Data extracted from a collection:
-=-=-

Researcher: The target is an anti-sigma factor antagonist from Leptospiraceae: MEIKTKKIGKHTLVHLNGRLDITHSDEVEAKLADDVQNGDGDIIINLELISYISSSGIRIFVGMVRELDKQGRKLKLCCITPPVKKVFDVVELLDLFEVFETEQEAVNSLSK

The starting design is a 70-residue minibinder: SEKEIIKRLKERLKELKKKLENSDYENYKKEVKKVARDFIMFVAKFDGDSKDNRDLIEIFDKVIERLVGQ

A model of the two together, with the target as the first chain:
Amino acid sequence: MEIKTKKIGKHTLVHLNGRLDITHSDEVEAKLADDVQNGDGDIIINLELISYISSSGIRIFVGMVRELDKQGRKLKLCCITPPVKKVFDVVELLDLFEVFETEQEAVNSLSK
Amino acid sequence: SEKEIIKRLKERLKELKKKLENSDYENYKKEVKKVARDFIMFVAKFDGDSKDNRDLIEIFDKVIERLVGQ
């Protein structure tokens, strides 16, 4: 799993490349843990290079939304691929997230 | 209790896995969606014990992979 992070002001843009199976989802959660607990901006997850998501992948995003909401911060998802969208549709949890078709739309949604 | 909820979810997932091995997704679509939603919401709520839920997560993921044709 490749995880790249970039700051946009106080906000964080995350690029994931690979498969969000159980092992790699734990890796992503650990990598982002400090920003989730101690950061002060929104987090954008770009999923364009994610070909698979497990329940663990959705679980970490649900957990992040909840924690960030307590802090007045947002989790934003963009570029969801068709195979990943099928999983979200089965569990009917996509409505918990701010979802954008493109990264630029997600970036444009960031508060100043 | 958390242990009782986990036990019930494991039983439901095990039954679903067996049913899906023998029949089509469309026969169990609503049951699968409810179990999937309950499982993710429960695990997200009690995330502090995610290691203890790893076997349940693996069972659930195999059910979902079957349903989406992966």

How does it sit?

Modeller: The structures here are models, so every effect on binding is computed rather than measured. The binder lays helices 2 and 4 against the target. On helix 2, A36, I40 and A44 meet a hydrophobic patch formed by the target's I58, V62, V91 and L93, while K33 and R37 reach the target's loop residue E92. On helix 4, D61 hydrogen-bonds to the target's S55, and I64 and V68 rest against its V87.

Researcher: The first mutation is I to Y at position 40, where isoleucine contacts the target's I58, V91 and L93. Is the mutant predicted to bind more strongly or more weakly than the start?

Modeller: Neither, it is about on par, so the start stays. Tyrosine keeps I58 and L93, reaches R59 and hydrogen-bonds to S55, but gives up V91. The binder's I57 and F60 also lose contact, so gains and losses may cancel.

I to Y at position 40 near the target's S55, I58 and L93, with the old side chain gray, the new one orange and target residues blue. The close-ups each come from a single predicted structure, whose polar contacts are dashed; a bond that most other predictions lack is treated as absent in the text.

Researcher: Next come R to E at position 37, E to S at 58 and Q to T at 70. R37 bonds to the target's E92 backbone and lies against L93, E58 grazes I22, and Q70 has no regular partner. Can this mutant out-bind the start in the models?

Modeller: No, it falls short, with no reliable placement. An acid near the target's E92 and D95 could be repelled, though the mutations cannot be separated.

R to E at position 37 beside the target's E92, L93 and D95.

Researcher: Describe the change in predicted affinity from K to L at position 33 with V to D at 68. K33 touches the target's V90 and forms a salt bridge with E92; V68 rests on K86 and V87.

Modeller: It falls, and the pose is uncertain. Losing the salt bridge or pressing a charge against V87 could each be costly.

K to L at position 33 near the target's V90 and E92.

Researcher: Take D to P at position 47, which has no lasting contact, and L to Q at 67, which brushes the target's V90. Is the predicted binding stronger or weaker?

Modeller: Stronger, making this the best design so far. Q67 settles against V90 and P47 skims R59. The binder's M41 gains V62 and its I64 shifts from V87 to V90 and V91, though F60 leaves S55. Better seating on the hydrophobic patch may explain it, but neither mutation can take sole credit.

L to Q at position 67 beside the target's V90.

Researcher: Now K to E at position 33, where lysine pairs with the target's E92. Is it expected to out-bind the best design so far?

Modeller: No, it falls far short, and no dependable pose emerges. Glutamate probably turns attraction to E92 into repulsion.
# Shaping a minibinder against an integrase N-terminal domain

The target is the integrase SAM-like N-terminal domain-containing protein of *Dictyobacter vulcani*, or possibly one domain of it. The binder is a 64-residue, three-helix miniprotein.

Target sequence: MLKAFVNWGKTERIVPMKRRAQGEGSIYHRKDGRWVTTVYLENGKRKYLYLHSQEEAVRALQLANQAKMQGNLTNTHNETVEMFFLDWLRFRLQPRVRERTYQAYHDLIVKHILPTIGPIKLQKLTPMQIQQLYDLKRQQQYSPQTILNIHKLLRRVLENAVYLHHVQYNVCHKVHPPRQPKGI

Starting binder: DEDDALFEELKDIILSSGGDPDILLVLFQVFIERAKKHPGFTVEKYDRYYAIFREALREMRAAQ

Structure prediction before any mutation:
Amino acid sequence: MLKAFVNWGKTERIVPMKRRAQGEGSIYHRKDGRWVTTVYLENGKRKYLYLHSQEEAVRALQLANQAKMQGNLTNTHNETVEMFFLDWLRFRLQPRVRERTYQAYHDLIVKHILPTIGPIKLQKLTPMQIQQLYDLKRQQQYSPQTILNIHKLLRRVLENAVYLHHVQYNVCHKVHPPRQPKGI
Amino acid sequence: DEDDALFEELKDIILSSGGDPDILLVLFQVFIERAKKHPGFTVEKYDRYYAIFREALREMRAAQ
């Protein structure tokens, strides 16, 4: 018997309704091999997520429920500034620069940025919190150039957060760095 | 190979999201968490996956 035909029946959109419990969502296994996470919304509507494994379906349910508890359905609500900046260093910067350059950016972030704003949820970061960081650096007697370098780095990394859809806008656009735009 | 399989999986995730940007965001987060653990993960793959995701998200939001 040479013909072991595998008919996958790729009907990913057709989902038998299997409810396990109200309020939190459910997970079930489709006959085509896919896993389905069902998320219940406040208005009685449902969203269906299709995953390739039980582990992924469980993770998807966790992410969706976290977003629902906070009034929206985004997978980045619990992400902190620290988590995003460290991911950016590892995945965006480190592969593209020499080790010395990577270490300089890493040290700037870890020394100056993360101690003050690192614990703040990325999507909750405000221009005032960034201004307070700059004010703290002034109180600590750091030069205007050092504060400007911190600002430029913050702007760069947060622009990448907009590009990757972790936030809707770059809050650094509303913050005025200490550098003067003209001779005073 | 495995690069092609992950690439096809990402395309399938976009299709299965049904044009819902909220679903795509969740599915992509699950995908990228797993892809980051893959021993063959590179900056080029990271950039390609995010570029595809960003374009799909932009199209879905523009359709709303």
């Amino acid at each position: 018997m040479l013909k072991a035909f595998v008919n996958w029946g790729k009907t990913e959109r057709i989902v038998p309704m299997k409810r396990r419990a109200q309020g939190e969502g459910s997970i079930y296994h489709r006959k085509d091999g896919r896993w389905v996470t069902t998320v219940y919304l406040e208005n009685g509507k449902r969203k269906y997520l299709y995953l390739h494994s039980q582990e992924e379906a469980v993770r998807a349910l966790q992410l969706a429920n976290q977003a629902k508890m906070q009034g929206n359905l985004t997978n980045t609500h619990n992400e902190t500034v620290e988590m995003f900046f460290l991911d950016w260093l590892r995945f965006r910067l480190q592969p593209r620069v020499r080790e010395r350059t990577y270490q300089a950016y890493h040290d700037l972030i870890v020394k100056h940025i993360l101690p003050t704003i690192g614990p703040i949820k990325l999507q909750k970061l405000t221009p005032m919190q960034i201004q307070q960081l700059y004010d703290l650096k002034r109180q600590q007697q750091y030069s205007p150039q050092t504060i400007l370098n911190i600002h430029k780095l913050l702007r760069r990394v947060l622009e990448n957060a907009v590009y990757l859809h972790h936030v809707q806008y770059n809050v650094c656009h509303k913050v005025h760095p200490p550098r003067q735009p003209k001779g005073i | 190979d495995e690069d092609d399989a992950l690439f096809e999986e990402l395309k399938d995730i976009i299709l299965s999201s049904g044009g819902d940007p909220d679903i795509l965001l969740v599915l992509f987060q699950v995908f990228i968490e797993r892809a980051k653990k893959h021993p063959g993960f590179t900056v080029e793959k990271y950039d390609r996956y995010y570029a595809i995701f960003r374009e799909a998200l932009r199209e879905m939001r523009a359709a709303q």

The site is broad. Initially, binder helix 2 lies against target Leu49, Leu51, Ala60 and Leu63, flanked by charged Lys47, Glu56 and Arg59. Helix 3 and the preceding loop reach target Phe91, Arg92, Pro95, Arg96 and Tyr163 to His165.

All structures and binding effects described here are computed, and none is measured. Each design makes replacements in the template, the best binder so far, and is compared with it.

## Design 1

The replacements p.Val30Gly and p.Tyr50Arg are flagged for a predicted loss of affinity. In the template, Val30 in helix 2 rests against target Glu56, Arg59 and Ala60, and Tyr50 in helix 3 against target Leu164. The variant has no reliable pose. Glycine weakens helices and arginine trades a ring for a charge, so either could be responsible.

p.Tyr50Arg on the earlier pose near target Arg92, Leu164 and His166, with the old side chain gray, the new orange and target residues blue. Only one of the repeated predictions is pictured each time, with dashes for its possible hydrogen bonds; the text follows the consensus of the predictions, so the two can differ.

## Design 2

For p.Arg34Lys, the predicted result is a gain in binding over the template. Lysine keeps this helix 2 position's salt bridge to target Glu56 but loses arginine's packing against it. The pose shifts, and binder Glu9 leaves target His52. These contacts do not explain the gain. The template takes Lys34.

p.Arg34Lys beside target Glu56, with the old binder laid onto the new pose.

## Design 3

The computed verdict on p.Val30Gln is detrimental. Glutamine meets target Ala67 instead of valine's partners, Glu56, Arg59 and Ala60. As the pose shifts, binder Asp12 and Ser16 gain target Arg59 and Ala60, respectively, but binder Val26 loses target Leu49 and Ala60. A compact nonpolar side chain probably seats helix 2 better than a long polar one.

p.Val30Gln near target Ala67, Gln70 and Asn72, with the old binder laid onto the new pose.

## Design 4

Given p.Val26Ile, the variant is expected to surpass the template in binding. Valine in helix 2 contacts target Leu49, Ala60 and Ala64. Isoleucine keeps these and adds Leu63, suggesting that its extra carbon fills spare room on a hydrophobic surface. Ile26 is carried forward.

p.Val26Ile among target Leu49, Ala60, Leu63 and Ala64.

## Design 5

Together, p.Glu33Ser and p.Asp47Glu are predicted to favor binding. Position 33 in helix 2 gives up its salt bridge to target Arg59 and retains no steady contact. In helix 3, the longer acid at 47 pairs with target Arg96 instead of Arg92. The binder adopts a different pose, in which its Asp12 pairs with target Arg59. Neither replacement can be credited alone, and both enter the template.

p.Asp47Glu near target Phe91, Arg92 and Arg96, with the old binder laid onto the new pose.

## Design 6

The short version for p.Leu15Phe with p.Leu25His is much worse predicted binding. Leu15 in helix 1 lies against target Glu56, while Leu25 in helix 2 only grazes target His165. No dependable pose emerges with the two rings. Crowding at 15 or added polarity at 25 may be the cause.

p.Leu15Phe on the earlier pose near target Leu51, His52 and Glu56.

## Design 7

-=-=-

• REQUIRED ACTION
Working from the data above, extract solely the lines from the one containing "K to L at position 33 near" through the one containing "Researcher: Take D", exactly as they appear, both included.

• EXERCISE RESULT
K to L at position 33 near the target's V90 and E92.

Researcher: Take D to P at position 47, which has no lasting contact, and L to Q at 67, which brushes the target's V90. Is the predicted binding stronger or weaker?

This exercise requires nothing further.